Description of the task - Go through the material below line by line and count those containing "MTKTIDSRFVGKWKGSDEGKVIPGQINFWMMHRKINGTFEIIFETHYEDGTAEQFFETGNWYVIDDVFYEYRESDEQTDAYQFEFLSPQIIQFIEINSDNENLYIFKDYKLIEN". Write the count and nothing more.

◆ ◆ ◆ ◆ ◆ ◆ ◆

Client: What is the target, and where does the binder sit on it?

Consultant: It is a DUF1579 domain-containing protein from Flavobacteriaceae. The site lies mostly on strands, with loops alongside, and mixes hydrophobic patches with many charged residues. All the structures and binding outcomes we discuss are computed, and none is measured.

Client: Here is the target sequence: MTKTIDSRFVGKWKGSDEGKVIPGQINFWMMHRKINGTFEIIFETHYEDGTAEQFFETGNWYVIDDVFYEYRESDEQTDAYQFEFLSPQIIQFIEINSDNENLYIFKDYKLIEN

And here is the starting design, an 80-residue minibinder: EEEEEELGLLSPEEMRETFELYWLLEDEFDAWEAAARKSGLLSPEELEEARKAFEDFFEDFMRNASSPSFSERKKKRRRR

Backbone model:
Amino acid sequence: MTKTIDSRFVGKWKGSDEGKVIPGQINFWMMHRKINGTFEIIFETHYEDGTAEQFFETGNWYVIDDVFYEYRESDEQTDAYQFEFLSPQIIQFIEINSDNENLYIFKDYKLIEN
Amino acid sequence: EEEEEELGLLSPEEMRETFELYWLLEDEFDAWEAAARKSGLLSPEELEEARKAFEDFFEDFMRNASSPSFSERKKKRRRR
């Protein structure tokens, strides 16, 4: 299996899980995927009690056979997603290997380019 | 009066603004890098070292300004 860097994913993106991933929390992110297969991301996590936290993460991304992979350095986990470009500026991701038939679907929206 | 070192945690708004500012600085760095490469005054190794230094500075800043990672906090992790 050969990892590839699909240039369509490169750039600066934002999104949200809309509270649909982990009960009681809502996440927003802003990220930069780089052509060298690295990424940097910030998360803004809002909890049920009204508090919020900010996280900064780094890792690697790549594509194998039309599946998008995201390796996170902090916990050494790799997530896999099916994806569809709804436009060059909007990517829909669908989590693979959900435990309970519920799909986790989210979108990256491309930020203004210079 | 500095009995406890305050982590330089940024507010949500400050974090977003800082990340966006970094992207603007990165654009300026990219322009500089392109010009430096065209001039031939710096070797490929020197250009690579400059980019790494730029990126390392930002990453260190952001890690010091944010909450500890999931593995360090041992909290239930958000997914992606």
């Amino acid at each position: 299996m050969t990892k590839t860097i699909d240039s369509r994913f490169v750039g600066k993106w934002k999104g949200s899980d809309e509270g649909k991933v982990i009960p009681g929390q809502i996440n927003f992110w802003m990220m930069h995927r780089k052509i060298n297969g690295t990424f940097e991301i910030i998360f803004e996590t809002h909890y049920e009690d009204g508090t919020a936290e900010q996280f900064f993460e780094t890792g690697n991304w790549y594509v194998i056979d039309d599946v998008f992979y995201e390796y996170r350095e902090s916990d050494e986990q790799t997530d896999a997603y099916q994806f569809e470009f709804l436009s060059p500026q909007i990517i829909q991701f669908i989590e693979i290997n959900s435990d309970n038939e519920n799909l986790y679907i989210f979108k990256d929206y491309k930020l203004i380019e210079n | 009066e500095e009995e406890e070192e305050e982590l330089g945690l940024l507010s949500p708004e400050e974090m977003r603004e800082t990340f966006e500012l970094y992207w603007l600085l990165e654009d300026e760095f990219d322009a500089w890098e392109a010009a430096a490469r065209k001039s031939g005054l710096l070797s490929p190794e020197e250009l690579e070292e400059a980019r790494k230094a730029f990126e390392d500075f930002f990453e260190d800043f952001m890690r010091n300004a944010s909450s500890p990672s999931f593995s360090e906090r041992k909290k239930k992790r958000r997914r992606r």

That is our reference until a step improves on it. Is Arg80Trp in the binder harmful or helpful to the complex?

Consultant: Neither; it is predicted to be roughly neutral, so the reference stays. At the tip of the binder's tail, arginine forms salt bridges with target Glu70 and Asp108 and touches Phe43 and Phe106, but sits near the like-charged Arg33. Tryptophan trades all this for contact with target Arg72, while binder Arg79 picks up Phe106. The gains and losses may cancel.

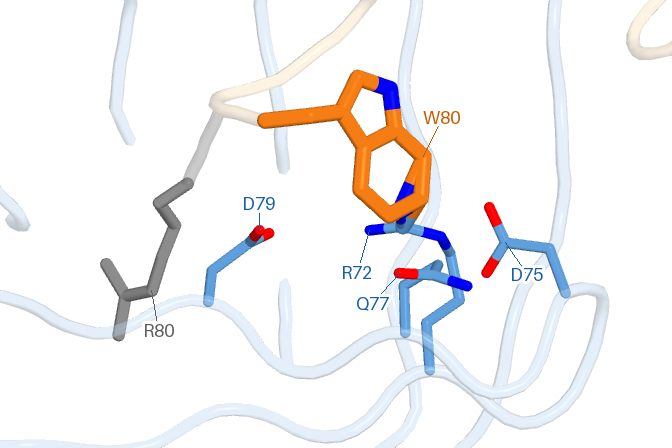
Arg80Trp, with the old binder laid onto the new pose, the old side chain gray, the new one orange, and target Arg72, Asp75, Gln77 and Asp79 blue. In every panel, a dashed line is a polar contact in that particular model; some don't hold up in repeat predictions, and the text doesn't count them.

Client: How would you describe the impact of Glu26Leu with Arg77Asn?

◆ ◆ ◆ ◆ ◆ ◆ ◆

Answer space - 2